『日本経済新聞』2012年7月30日付
科学技術分野の来年度予算配分方針を決定 総合科技会議
政府の総合科学技術会議(議長・野田佳彦首相)は30日、2013年度の科学技術予算の配分方針を決定した。東日本大震災からの復興・再生と環境・エネルギー、医療を最重要課題に掲げた。各省庁はこの方針に基づき来年度予算案の概算要求をする。
震災関連では、地震と津波の発生情報を素早く伝える技術や、除染作業の被曝(ひばく)防止技術などを挙げた。
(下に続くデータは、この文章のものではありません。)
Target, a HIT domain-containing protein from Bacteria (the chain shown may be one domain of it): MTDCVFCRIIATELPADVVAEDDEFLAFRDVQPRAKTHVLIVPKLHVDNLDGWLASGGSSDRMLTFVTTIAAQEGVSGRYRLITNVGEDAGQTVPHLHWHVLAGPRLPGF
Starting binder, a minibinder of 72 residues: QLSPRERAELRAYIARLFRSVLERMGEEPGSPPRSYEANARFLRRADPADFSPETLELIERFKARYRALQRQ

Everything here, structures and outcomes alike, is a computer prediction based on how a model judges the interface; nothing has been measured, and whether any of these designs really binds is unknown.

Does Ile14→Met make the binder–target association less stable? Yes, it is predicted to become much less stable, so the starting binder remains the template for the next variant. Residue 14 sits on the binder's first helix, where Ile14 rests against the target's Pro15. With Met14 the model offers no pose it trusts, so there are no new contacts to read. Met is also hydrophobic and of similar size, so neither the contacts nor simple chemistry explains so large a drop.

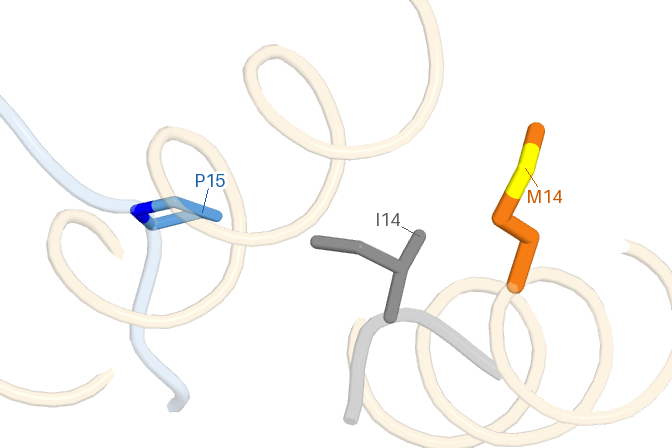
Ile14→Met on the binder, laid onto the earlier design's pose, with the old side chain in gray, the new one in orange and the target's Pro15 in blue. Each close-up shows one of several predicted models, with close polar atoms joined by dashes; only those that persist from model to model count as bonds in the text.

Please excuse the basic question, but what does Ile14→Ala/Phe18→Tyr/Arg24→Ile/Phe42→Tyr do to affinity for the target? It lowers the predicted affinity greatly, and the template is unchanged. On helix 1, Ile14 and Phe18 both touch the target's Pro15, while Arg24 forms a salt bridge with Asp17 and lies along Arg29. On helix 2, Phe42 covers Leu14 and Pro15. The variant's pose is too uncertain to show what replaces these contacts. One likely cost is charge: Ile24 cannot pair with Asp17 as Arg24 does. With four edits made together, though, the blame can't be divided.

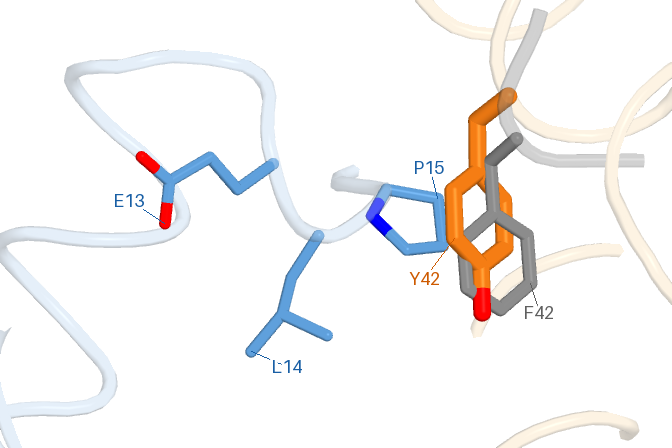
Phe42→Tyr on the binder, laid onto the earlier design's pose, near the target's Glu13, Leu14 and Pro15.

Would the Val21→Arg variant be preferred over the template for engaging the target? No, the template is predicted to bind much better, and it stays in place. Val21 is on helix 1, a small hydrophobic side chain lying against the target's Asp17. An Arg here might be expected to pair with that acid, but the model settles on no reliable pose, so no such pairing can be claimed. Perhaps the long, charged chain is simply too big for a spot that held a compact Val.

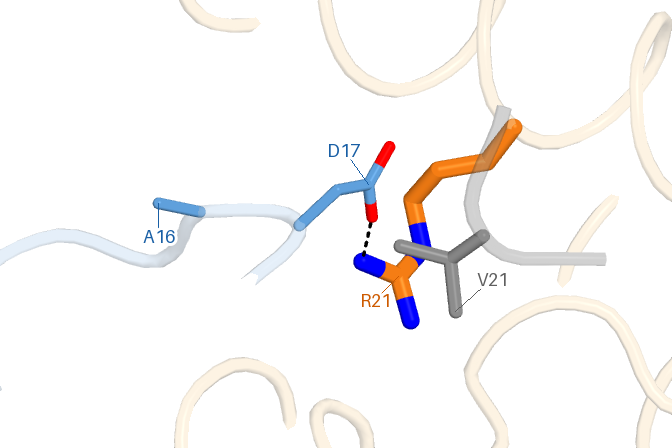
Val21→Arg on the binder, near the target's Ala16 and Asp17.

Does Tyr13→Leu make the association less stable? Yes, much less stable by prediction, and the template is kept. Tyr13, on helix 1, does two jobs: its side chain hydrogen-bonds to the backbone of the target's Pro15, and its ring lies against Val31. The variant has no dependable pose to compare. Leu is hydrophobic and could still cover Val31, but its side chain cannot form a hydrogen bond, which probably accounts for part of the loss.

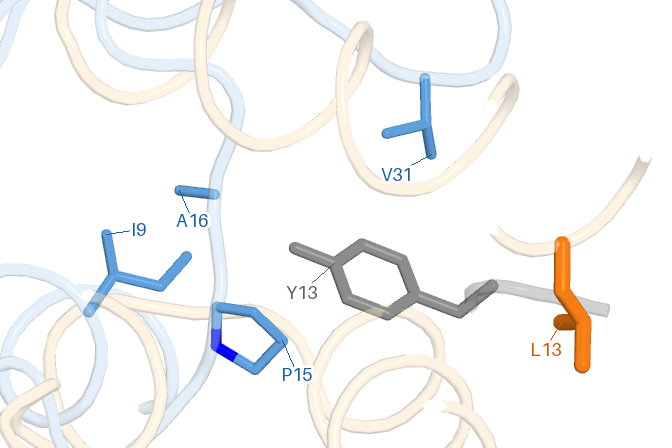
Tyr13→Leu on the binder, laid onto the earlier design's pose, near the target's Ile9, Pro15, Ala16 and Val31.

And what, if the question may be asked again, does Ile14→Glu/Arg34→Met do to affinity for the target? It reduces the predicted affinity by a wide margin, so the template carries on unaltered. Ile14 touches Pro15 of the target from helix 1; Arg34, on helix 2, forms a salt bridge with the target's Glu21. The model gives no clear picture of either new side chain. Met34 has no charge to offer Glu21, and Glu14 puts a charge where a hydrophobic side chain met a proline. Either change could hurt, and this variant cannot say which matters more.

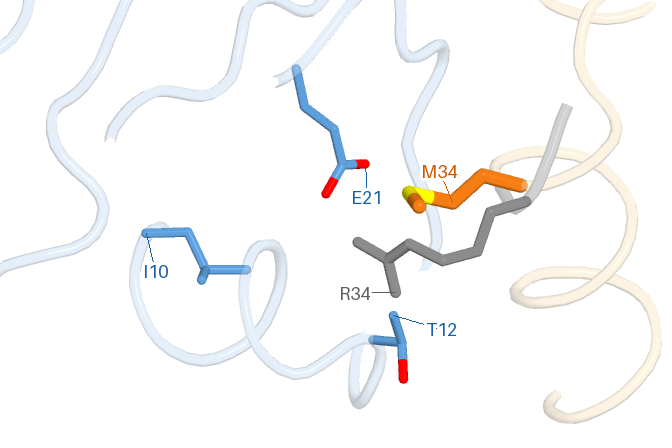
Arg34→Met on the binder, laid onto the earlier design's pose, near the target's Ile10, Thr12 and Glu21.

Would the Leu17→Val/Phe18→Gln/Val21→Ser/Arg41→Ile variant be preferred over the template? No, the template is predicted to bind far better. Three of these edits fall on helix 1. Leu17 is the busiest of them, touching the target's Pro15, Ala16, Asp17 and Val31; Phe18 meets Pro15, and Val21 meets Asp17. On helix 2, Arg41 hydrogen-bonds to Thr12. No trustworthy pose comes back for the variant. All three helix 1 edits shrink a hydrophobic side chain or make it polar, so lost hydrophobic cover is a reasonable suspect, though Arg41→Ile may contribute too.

「東北から全国や海外に発信可能な取り組み」も重点分野に位置付けた。
環境関連は太陽光や風力など再生可能エネルギーの利用拡大のほか、蓄電池といった分散型エネルギーの普及に向けた技術開発を盛り込んだ。
医療関連では予防医療や、様々な細胞になるiPS細胞を使った再生医療などに力を入れる。
また、産業競争力の向上などにつなげる「重点施策パッケージ」には、人の健康に影響する水質汚染物質の除去技術や、レアアース(希土類)の代替材料開発などを掲げた。
30日に首相官邸で開かれた総合科技会議の本会議で、野田首相は「政府は関係省庁の縦割りを廃し、大胆な重点化を行い、強力に科学技術イノベーションの推進を後押しする」と述べた。